[[ DATA PROVIDED, beginning ]]

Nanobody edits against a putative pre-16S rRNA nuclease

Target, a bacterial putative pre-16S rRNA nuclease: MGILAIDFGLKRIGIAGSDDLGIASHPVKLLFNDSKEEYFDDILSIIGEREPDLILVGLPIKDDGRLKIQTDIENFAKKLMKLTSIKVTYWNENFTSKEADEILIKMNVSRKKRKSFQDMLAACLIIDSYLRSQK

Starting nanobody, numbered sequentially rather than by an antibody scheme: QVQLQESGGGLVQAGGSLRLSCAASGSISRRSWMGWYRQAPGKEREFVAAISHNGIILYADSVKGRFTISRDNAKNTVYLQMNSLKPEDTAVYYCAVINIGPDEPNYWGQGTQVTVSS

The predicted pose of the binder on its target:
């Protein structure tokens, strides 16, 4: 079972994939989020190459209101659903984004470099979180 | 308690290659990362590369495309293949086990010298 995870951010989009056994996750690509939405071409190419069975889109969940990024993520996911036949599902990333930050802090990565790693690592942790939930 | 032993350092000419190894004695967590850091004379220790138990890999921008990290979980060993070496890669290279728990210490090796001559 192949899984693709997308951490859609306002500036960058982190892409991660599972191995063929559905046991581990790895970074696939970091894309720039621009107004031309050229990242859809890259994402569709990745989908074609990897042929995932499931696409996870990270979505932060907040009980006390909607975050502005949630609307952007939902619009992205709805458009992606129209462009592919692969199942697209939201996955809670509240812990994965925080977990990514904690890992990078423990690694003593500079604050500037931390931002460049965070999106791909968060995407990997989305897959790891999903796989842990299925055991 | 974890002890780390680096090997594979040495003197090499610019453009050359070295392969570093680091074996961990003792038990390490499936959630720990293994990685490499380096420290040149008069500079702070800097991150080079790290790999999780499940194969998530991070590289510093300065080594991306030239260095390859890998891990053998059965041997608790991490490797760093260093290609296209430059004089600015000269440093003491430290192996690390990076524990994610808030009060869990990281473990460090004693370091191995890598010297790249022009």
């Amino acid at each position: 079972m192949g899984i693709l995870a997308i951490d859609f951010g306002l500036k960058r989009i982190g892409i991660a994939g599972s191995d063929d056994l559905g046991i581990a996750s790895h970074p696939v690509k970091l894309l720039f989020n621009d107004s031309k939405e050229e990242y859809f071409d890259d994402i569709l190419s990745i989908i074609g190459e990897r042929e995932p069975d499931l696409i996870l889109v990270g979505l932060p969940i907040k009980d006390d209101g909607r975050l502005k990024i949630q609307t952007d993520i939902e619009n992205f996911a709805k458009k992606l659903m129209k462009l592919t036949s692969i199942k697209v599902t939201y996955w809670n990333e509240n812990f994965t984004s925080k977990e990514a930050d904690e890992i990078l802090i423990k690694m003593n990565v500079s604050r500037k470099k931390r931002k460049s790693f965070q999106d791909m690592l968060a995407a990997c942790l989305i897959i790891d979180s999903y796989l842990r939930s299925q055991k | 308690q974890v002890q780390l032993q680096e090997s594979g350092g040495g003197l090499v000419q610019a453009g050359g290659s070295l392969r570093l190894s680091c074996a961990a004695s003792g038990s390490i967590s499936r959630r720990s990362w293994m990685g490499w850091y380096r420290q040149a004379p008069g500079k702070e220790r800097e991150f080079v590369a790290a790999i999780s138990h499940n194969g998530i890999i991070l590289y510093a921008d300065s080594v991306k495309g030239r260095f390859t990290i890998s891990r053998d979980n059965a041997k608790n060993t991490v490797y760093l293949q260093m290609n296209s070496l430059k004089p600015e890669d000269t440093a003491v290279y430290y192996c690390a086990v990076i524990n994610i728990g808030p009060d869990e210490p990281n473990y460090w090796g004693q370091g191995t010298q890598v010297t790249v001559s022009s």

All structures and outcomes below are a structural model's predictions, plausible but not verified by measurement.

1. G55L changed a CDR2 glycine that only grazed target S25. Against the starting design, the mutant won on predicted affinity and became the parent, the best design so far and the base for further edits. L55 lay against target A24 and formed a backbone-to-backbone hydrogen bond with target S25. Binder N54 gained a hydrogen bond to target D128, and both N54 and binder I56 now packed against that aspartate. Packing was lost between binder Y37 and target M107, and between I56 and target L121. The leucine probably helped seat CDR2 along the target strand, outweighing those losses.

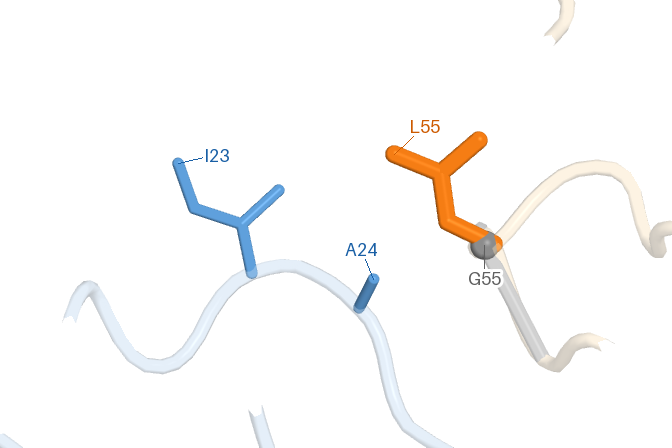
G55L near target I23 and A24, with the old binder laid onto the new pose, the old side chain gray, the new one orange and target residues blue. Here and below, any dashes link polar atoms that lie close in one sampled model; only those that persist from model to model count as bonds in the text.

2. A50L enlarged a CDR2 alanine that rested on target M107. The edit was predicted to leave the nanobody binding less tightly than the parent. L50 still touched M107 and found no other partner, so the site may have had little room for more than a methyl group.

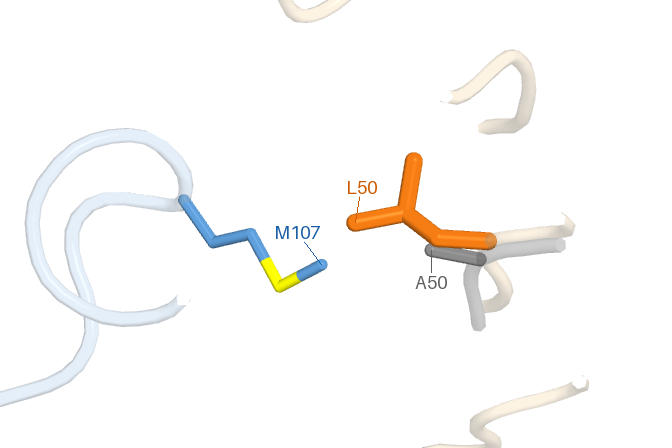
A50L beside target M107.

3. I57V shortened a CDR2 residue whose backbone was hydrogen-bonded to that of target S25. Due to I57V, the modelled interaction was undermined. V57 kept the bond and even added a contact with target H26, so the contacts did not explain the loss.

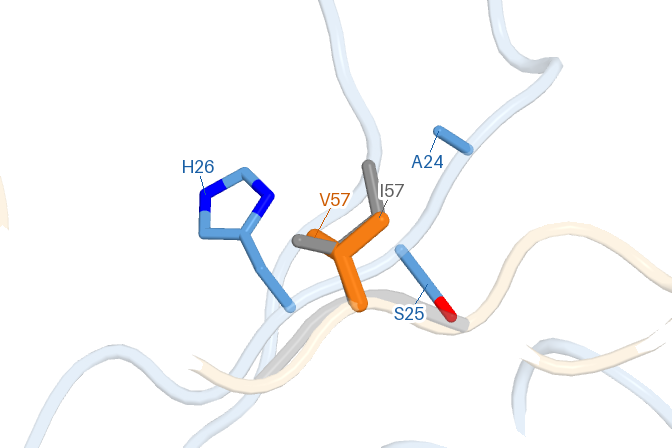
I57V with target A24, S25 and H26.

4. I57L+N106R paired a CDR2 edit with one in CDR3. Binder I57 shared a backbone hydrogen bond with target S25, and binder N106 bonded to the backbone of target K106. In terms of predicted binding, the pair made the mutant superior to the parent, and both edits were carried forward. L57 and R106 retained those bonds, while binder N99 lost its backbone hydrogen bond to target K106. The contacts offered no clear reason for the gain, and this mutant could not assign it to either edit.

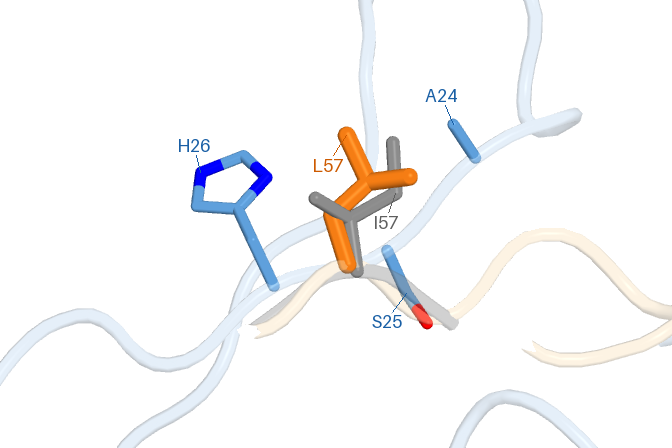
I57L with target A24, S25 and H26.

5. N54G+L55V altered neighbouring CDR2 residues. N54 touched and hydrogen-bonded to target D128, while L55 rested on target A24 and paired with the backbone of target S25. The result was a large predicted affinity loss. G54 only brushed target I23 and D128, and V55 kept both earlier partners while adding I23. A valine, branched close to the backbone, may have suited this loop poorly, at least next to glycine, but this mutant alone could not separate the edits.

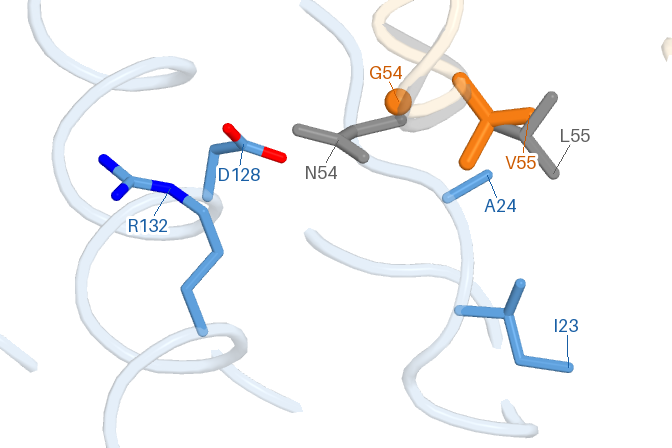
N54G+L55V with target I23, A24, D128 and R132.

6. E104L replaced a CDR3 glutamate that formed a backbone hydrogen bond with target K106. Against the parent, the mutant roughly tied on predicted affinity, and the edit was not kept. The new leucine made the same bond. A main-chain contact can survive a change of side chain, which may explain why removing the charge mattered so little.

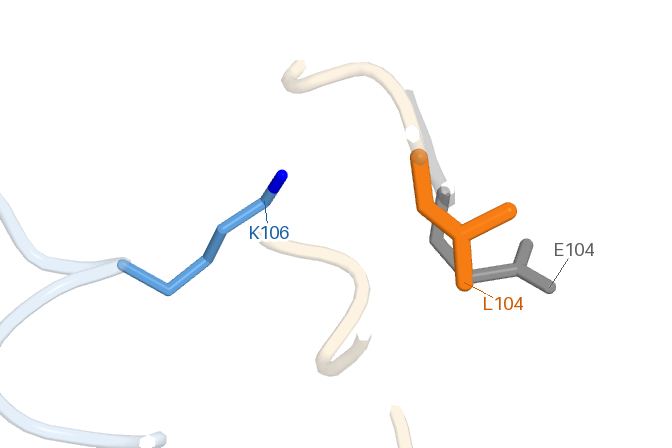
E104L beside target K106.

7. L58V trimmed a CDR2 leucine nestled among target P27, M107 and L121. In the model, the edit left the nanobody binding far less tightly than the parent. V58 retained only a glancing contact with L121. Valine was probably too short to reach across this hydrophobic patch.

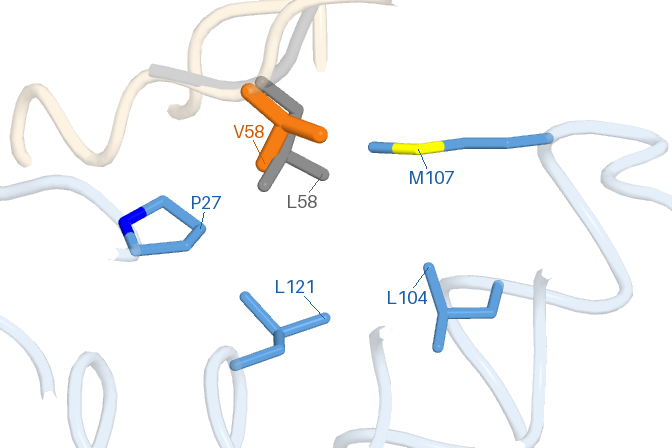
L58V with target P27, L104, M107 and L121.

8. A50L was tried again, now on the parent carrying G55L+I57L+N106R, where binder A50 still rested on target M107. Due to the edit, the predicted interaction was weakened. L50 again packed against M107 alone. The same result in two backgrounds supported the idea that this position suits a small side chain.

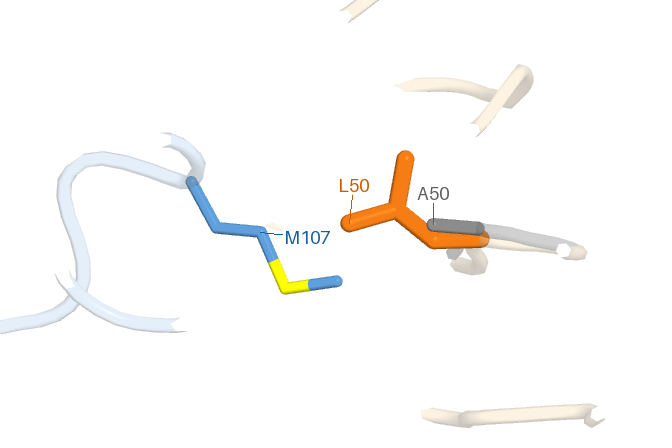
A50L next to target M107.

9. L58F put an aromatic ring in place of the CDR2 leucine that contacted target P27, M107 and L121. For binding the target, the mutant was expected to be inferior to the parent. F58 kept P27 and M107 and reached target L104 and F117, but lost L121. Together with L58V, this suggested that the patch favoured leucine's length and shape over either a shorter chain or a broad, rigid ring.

[[ DATA PROVIDED, end ]]

* ASSIGNED TASK *
Go to the line above that contains "E104L beside target K106." and reproduce everything exactly from there through the line that contains "L58V with target P27, L104, M107 and L121.", leaving out the pictures.

* ANSWER BOX *
E104L beside target K106.

7. L58V trimmed a CDR2 leucine nestled among target P27, M107 and L121. In the model, the edit left the nanobody binding far less tightly than the parent. V58 retained only a glancing contact with L121. Valine was probably too short to reach across this hydrophobic patch.

L58V with target P27, L104, M107 and L121.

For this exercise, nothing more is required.